The task: Below are some records. Say how many of their lines contain the string "model", and give nothing but the number.

Material for this exercise:
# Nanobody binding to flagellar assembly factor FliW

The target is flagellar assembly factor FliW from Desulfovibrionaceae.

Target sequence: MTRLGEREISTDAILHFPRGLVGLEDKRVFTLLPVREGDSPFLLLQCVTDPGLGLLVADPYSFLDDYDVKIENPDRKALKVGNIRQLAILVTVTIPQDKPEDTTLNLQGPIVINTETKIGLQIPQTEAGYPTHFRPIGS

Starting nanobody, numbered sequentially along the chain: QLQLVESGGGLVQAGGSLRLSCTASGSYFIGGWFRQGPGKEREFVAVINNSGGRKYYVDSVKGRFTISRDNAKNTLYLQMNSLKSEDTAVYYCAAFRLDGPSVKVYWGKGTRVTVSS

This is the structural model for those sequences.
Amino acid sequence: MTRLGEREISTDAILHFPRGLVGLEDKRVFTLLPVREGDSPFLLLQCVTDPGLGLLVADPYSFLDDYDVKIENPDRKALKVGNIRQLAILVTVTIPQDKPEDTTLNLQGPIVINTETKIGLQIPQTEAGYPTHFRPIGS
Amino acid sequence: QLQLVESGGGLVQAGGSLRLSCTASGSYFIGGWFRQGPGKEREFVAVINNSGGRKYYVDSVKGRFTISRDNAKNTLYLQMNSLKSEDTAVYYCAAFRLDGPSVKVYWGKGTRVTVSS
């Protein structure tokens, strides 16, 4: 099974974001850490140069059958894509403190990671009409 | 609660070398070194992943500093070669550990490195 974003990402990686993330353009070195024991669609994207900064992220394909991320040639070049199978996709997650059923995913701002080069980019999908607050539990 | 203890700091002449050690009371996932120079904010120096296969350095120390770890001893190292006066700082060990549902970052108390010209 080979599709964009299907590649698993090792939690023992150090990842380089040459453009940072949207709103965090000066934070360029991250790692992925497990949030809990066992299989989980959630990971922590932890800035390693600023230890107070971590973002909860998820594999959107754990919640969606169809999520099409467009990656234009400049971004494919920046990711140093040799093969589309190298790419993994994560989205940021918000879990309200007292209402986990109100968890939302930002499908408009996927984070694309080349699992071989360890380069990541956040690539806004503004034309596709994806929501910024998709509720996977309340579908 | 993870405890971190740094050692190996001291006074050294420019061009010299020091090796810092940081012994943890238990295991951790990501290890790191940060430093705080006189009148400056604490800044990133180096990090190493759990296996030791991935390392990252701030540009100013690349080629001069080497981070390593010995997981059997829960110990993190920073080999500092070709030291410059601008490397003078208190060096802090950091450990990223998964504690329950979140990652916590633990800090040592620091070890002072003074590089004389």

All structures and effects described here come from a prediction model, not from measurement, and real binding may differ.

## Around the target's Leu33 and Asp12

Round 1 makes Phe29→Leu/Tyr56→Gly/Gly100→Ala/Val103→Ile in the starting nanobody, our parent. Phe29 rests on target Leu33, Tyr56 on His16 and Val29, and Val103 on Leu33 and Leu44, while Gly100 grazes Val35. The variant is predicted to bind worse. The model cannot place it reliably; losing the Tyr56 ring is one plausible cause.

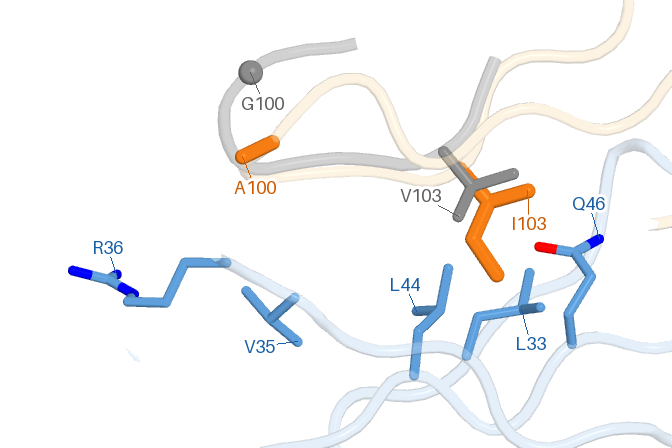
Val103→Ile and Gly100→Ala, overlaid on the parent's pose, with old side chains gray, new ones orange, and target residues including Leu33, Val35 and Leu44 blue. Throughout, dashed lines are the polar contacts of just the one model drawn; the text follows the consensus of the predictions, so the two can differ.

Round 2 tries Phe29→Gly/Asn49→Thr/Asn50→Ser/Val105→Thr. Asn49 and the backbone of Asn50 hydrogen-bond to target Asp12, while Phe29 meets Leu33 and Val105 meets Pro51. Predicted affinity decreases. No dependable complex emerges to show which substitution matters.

Result for this exercise: 4